BEGIN Material provided

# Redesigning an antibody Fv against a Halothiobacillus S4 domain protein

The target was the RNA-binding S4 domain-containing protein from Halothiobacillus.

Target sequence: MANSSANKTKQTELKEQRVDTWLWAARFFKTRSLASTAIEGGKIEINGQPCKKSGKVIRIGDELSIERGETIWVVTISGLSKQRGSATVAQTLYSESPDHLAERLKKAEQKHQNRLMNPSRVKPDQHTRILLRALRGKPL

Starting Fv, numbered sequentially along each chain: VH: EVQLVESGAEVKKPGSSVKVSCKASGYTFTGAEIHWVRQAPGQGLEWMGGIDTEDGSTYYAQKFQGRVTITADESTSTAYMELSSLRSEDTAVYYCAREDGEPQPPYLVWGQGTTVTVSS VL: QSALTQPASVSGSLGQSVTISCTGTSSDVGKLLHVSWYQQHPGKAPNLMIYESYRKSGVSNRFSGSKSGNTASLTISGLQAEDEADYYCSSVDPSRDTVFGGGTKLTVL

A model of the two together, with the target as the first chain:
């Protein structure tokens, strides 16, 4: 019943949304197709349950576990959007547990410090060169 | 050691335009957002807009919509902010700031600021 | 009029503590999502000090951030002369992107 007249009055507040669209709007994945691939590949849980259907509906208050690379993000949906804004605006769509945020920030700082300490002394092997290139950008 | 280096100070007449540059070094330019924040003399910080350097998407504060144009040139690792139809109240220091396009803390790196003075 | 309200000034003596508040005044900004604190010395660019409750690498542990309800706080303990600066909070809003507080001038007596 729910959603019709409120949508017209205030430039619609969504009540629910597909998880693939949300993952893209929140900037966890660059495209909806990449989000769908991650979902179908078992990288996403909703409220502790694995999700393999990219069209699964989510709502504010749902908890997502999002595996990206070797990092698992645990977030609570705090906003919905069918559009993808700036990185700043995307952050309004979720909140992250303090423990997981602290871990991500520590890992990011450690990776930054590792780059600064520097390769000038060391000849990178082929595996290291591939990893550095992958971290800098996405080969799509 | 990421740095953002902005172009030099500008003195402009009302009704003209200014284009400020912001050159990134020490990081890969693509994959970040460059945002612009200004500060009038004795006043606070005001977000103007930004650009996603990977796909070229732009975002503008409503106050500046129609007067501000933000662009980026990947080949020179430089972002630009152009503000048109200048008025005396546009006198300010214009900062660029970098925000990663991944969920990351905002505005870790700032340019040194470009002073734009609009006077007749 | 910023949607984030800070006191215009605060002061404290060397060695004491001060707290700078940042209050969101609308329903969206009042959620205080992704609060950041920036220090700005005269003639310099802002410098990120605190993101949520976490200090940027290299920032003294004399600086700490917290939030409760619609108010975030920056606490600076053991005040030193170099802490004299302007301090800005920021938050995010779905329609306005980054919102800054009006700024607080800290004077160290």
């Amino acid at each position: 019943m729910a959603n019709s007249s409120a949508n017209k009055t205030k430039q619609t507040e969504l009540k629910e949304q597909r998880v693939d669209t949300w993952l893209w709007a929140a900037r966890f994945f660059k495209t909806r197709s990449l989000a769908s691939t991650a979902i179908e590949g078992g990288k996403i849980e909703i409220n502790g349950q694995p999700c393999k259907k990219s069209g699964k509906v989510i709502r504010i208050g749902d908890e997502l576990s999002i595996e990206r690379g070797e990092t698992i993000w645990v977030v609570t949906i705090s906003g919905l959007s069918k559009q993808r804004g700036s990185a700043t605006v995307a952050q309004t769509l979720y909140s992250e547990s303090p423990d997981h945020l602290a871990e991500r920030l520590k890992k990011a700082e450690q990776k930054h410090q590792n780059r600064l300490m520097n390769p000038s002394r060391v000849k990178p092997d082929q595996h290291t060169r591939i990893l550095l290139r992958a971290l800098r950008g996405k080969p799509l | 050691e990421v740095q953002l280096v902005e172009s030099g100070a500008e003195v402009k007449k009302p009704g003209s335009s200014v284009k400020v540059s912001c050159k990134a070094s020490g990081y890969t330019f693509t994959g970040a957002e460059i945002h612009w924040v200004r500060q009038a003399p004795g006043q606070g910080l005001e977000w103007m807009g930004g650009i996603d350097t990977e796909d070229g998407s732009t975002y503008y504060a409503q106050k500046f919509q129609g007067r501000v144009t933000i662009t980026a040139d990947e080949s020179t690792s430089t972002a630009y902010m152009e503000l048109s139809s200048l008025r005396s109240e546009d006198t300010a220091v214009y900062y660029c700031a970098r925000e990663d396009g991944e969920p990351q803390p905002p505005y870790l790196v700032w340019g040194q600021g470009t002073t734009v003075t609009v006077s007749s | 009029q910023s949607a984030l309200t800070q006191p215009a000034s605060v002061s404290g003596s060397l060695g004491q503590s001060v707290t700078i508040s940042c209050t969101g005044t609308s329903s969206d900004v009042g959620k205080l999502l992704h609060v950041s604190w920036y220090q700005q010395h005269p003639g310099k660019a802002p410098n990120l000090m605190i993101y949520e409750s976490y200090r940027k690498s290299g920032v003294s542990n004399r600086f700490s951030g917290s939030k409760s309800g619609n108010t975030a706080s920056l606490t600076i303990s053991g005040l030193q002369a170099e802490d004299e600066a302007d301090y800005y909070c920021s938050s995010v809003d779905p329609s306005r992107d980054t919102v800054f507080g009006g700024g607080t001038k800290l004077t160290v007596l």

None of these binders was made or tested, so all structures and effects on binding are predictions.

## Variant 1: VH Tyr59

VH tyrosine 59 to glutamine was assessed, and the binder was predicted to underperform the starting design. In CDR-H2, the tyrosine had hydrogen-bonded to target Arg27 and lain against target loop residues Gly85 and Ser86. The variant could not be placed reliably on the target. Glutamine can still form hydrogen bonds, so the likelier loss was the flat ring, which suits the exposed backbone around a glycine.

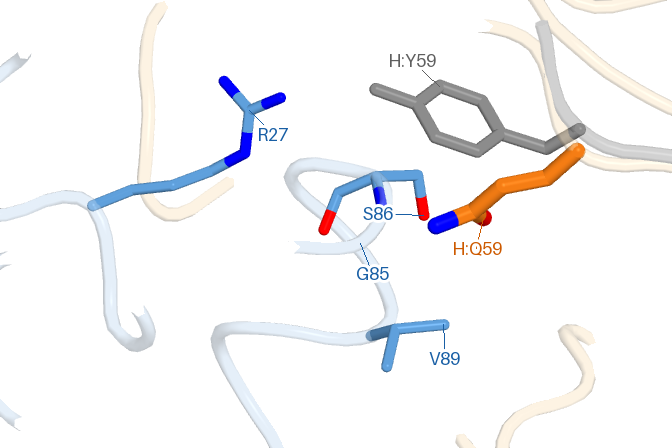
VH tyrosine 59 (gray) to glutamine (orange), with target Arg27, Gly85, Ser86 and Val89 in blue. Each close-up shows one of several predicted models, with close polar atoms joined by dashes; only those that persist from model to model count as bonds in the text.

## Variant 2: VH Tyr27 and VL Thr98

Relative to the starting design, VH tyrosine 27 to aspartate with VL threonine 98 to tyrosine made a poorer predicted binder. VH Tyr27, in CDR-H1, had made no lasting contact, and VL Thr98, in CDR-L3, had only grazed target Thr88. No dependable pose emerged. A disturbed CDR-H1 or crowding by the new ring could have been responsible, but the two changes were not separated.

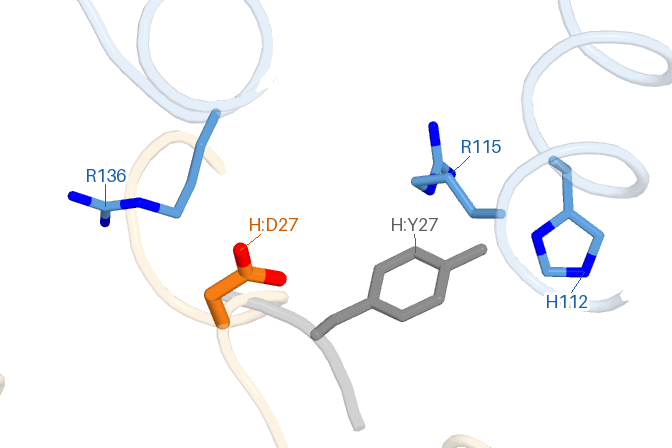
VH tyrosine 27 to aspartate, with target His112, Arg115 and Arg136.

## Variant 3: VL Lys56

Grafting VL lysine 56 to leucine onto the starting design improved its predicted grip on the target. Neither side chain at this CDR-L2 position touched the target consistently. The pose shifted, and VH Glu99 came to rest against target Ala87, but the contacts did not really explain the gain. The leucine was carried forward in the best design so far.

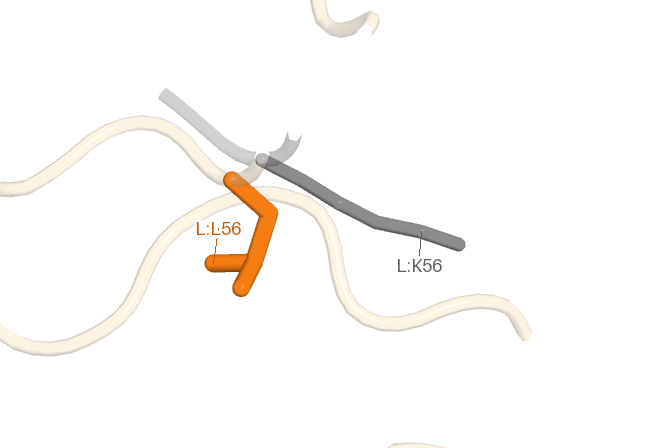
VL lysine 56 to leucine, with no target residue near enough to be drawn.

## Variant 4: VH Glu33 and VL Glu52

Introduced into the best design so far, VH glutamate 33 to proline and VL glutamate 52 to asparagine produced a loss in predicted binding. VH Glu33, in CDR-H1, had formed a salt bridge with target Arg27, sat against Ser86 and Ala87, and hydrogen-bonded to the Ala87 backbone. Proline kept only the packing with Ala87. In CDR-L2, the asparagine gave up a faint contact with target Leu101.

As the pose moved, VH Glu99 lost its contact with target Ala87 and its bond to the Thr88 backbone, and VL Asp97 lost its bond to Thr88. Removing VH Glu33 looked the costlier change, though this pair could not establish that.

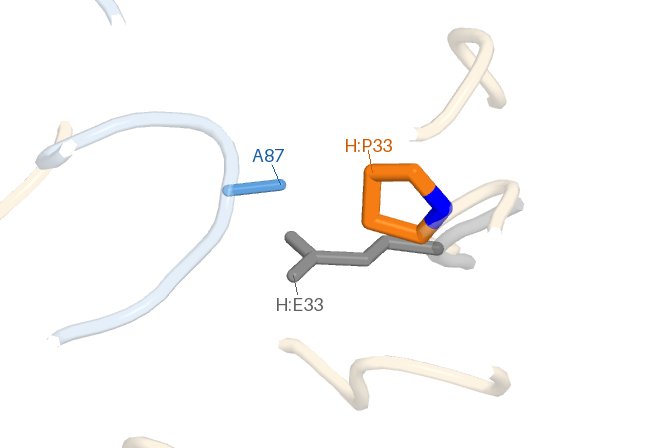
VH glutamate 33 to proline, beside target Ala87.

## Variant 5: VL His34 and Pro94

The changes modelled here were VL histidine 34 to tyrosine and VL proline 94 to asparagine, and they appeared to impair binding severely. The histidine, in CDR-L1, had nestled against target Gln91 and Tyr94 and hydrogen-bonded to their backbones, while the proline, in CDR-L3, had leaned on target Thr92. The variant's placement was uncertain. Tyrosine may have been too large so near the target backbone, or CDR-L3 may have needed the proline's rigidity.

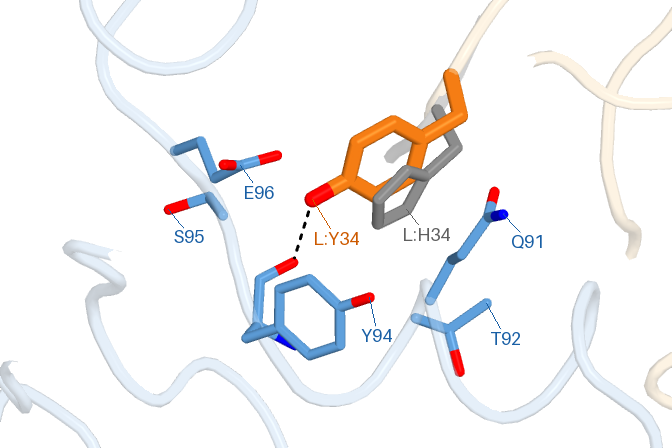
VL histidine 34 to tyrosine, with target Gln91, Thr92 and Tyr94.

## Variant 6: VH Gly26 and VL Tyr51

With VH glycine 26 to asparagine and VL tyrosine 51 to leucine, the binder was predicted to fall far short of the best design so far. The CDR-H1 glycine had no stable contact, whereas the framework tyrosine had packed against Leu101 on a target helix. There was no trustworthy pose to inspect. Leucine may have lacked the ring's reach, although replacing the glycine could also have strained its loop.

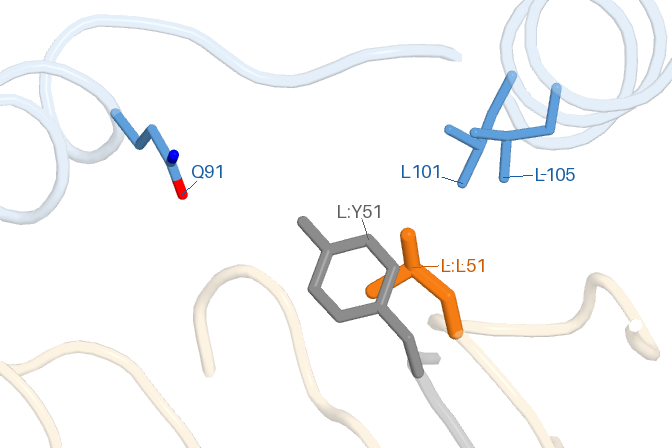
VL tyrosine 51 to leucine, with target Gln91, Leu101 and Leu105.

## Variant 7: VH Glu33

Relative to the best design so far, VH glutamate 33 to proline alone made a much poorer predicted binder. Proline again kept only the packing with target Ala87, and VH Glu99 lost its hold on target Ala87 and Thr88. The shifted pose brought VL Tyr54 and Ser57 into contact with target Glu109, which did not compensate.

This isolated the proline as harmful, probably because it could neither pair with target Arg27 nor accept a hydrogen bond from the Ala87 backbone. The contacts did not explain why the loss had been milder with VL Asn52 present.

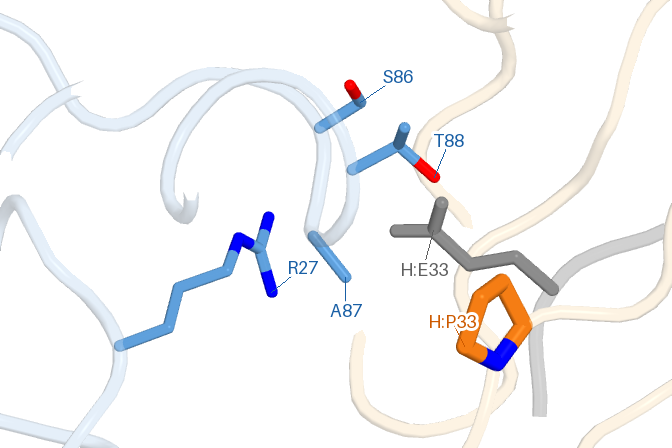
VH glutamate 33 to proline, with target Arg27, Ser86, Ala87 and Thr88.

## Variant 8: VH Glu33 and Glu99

END Material provided

▶ _Task_
Select all lines with the word "domain" from the entries above.

▶ _Solution_
# Redesigning an antibody Fv against a Halothiobacillus S4 domain protein
The target was the RNA-binding S4 domain-containing protein from Halothiobacillus.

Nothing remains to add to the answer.